|
You've had a lot of experience, both
as a nurse and as an administrator and nurse leader.
Can you talk about the direction of nursing in this
new century?
First of all, I truly feel we have to come together
and focus on the things we agree on, and where we can
agree is the care of the patient. If we focus on the
patient, we're never going to go wrong.
Second, and I don't mean it to come out negative, but
as nurses we need to get out of the victim mentality.
I think it's holding us back and hurting our ability
to shape the future.
Nursing needs to be at the table, at all levels and
at all institutions. Being vocal and being an effective
contributor involves problem-solving and proposing solutions,
instead of just talking about the problems.

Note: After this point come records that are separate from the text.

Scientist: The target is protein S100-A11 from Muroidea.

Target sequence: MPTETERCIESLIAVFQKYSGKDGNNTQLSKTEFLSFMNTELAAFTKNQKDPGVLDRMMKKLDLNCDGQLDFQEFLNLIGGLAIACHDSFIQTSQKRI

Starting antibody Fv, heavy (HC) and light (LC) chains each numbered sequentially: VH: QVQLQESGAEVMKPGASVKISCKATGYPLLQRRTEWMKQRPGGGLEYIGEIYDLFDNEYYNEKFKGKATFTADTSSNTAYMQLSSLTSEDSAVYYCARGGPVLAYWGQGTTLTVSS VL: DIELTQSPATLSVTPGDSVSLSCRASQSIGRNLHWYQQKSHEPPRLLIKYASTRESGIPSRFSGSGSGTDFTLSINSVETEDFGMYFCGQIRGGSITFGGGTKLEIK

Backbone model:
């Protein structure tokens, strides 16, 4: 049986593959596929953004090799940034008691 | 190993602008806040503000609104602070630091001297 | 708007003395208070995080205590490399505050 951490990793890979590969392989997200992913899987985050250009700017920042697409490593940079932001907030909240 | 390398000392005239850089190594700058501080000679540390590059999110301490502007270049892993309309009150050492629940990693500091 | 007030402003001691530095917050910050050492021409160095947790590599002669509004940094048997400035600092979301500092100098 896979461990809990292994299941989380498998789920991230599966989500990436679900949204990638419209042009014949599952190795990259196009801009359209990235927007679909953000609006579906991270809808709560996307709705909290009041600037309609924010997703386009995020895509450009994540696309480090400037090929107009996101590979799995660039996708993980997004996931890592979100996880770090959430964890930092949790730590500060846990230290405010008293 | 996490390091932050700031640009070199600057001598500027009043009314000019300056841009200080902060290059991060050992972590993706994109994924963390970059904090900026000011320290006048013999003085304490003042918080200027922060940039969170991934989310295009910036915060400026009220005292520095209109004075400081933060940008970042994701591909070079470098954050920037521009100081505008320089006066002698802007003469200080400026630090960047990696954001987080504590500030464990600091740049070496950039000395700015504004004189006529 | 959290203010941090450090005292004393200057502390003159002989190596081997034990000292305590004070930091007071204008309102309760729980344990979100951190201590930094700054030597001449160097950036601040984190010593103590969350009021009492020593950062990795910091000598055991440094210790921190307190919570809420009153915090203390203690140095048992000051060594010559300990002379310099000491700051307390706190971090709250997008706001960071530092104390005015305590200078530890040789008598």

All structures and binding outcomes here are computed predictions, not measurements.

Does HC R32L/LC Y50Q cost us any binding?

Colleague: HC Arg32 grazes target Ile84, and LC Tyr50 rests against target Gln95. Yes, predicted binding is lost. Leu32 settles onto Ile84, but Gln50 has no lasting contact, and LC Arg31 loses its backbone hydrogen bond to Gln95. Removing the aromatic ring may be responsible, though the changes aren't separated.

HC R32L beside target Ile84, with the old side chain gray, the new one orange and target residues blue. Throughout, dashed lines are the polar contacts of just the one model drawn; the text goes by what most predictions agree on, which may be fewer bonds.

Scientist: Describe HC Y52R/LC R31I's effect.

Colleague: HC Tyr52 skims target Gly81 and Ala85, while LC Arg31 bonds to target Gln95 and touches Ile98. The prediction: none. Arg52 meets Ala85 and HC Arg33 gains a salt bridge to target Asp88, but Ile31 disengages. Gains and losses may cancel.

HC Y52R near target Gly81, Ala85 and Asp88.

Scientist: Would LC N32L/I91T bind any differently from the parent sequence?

Which is, in part, the work of AONE.
Yes, and what AONE tries to do is to provide tools
to the nursing leaders to facilitate their work, to
bring forward some of the best practices in recruitment
and retention and disseminate them, take success stories
and share them. We have a lot of talk about work environment
and we hear all the time how negative it is, but everyone
I talk to is doing work to improve this.
What are some of the particular challenges
of your own setting in South Dakota?
One of the things-and this is real consistent with
the literature-is the respect issue, and working with
our physician colleagues to create a collegial atmosphere.
We are working with the concept that to truly give the
best service to our customers, we have to create an
environment for our staff that is one of healing. So
we're working on ways to provide that compassionate
environment for people, because our goal is to be an
employer of choice.
But the greatest innovation we're pursuing is using
our staff-not just nursing, but all of our staff-because
frankly, we need to get out of our silos and truly work
as a team, because we nurses are only touching the patient
for a very small [point on the] continuum of their illness.
What would be your wish for the end
of the
century for nursing?
To focus on the health of the community. That's what
nursing's all about.
Who's best at chronic care of patients? Usually, what
those patients need is nursing care, not medical care.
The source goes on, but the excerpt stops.